▶ **WHAT THE TASK REQUIRES**
Write out again, word for word, the lines below from the line that holds "The Ile12→Val +" through the line that holds "## 4. Gln26→Tyr + Lys59→Arg", omitting pictures.

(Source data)
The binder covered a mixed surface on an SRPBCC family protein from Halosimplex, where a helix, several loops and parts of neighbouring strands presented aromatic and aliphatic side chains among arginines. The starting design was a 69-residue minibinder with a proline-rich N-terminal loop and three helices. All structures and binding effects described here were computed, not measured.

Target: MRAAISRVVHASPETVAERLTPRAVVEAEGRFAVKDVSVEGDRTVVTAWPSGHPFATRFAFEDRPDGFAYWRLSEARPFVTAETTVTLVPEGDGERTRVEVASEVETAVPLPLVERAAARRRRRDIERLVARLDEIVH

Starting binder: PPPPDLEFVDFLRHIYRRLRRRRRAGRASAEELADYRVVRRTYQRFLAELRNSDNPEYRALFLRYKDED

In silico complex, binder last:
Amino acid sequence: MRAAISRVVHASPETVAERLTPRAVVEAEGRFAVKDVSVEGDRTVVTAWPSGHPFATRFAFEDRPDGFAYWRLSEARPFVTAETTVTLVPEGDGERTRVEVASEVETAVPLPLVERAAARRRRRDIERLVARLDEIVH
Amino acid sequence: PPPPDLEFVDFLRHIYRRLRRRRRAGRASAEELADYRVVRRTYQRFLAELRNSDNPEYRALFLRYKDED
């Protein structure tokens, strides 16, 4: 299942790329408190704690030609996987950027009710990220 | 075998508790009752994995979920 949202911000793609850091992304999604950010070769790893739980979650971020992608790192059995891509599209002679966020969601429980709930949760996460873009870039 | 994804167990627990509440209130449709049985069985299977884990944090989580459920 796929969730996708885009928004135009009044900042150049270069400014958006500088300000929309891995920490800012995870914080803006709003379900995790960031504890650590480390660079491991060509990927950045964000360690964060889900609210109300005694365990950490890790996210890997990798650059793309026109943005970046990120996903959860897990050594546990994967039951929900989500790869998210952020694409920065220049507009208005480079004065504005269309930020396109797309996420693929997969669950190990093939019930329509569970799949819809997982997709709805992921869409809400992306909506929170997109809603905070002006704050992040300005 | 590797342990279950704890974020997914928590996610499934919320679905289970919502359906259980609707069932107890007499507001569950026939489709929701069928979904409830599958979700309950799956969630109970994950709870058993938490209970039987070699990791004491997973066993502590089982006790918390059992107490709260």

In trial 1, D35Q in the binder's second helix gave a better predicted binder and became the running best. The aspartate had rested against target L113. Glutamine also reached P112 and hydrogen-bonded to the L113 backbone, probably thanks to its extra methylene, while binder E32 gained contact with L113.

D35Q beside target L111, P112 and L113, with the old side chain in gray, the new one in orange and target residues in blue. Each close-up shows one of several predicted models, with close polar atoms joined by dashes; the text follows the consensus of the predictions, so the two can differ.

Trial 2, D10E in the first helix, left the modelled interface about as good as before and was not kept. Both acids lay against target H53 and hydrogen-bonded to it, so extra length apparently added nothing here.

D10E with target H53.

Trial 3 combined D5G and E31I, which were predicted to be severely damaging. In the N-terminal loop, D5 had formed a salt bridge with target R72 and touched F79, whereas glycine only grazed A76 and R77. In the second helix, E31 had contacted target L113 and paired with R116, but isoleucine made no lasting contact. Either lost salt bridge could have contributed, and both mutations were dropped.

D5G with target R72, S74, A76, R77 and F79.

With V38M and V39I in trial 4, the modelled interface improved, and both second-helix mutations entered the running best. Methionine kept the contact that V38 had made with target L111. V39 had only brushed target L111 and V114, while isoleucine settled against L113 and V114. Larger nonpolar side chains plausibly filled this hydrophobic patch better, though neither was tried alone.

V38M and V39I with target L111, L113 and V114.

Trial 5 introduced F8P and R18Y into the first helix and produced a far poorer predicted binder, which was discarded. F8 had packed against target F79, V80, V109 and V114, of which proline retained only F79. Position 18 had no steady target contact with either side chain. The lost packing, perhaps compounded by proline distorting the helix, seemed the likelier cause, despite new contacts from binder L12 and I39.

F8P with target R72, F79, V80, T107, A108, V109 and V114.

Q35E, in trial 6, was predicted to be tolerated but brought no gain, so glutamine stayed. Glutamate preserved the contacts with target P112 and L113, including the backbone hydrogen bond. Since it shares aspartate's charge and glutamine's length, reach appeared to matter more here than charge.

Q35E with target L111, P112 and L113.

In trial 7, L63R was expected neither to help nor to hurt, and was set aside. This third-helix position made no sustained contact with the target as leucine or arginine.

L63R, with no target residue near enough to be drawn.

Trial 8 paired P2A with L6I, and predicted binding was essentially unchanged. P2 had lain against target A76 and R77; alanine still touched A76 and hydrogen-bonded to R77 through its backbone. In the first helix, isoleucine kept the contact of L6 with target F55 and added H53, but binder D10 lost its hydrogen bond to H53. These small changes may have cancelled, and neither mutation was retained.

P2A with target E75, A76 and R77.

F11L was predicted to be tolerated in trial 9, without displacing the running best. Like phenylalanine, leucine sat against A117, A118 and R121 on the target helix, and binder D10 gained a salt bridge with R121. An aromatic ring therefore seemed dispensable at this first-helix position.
---
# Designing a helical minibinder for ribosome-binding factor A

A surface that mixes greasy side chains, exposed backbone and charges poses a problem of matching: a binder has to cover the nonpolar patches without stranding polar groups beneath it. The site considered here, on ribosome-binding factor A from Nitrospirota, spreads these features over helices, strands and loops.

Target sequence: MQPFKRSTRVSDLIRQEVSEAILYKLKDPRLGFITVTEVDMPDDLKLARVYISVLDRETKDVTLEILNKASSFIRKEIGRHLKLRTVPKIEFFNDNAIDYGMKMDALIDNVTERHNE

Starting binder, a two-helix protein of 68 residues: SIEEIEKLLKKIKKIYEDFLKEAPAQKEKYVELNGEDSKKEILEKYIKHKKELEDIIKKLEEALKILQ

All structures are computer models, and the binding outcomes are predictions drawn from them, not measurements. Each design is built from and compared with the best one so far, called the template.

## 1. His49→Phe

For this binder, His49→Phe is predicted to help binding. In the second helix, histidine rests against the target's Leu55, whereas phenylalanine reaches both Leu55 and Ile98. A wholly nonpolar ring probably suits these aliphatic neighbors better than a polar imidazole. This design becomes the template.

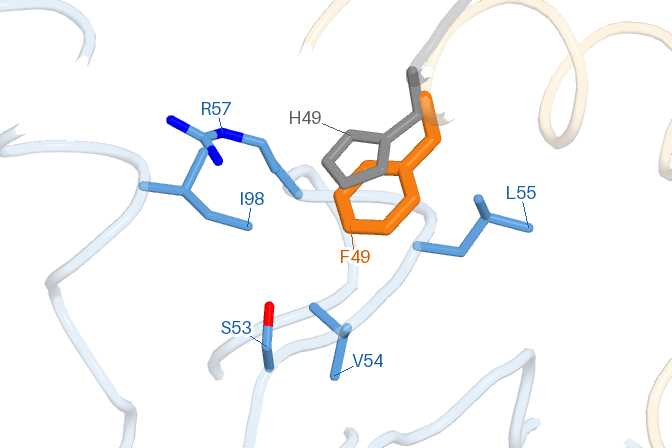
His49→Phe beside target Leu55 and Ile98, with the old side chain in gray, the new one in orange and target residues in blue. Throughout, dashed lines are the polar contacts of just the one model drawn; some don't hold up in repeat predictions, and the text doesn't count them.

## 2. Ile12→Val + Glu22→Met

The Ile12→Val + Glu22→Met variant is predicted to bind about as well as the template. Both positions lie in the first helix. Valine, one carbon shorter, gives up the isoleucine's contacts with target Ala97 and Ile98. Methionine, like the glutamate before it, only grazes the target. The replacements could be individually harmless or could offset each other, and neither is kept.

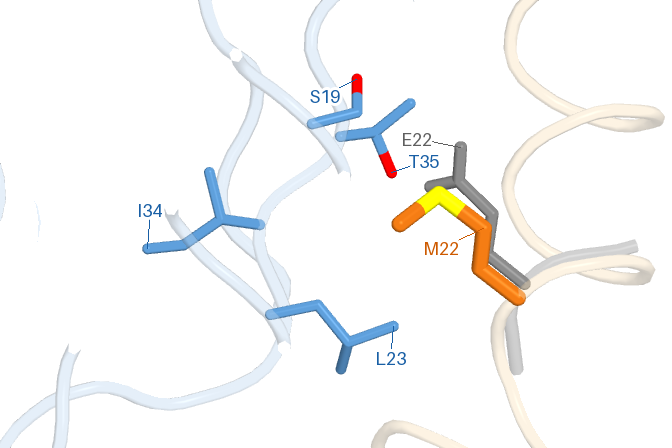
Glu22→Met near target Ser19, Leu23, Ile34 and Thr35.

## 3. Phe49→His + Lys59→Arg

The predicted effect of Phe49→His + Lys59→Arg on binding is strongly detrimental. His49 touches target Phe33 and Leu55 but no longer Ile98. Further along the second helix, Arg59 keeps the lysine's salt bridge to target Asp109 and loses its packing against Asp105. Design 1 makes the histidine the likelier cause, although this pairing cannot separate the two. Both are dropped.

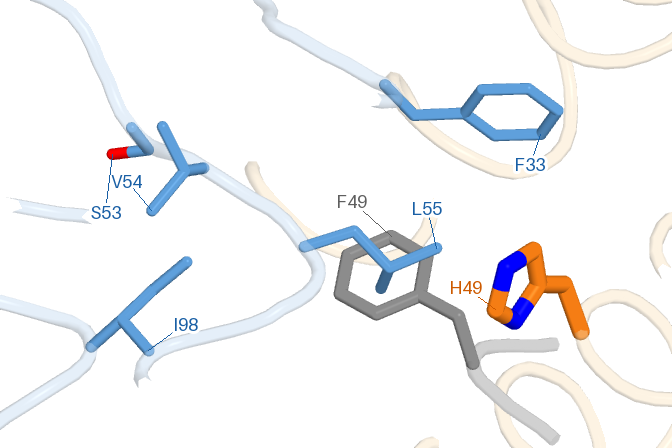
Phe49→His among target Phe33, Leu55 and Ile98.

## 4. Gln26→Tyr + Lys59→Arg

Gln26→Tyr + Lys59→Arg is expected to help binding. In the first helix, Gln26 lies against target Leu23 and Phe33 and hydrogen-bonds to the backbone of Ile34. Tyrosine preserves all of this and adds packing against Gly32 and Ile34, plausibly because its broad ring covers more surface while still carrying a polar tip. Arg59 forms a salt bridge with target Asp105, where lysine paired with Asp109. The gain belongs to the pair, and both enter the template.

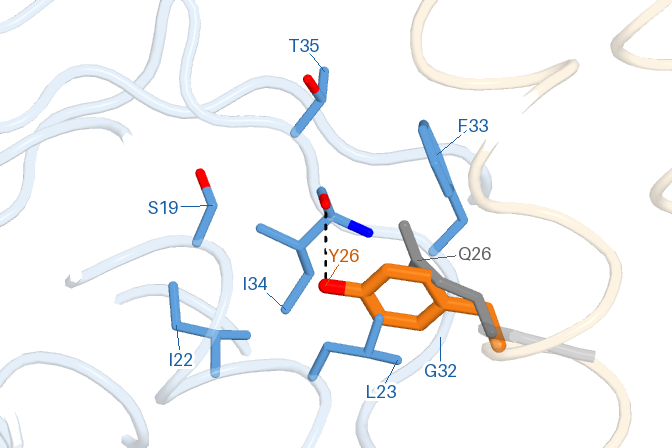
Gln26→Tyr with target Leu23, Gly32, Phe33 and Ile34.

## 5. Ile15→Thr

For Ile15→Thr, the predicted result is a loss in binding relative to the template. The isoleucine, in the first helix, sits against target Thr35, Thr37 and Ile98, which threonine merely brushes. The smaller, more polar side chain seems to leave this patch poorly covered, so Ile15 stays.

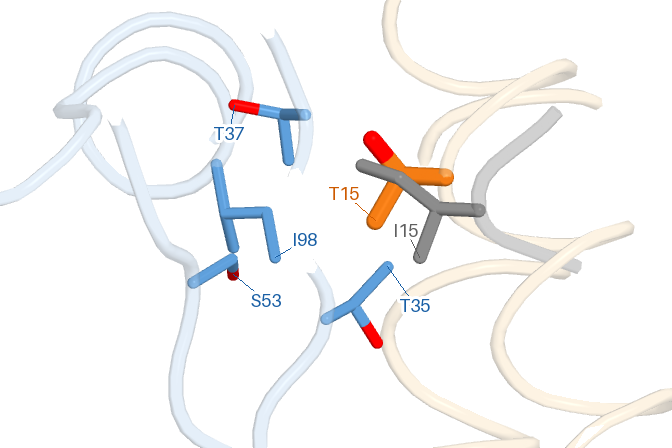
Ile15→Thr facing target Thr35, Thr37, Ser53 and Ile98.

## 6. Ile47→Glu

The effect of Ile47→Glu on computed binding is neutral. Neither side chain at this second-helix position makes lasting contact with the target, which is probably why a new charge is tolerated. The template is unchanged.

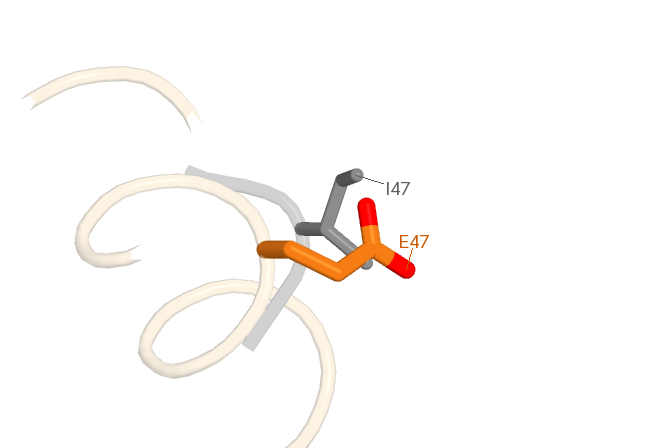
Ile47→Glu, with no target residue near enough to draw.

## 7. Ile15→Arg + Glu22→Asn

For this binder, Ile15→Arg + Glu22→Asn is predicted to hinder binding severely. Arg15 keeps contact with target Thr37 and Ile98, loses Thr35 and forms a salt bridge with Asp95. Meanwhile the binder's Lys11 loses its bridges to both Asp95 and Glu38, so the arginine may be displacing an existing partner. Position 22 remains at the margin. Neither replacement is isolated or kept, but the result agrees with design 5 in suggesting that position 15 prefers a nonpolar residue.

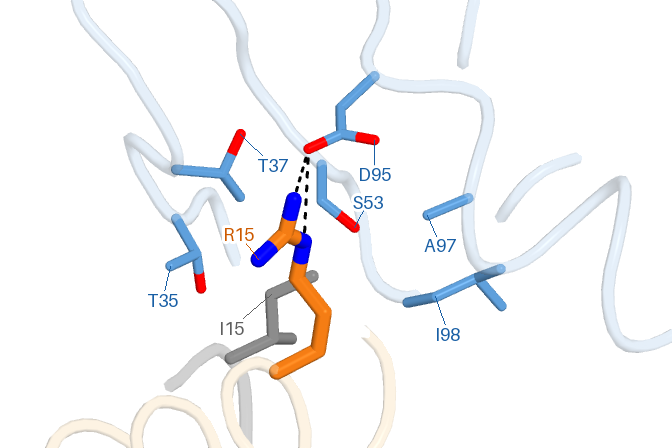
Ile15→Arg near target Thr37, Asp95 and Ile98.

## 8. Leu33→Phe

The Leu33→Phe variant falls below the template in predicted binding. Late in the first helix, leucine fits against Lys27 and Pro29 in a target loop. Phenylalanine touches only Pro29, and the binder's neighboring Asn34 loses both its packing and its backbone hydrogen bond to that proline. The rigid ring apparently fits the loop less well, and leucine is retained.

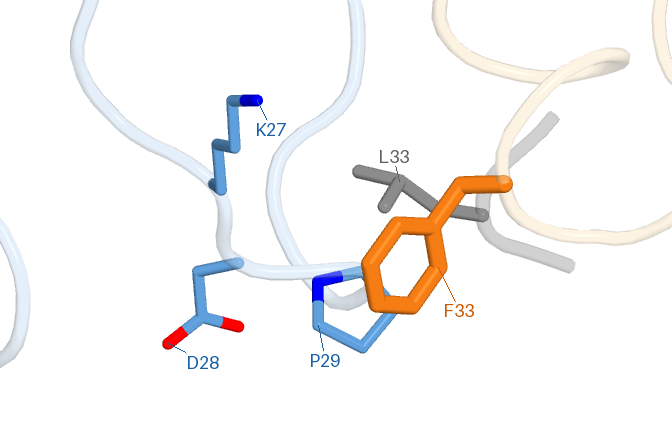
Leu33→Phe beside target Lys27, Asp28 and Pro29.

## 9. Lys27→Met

▶ **ANSWER BELOW**
The Ile12→Val + Glu22→Met variant is predicted to bind about as well as the template. Both positions lie in the first helix. Valine, one carbon shorter, gives up the isoleucine's contacts with target Ala97 and Ile98. Methionine, like the glutamate before it, only grazes the target. The replacements could be individually harmless or could offset each other, and neither is kept.

Glu22→Met near target Ser19, Leu23, Ile34 and Thr35.

## 3. Phe49→His + Lys59→Arg

The predicted effect of Phe49→His + Lys59→Arg on binding is strongly detrimental. His49 touches target Phe33 and Leu55 but no longer Ile98. Further along the second helix, Arg59 keeps the lysine's salt bridge to target Asp109 and loses its packing against Asp105. Design 1 makes the histidine the likelier cause, although this pairing cannot separate the two. Both are dropped.

Phe49→His among target Phe33, Leu55 and Ile98.

## 4. Gln26→Tyr + Lys59→Arg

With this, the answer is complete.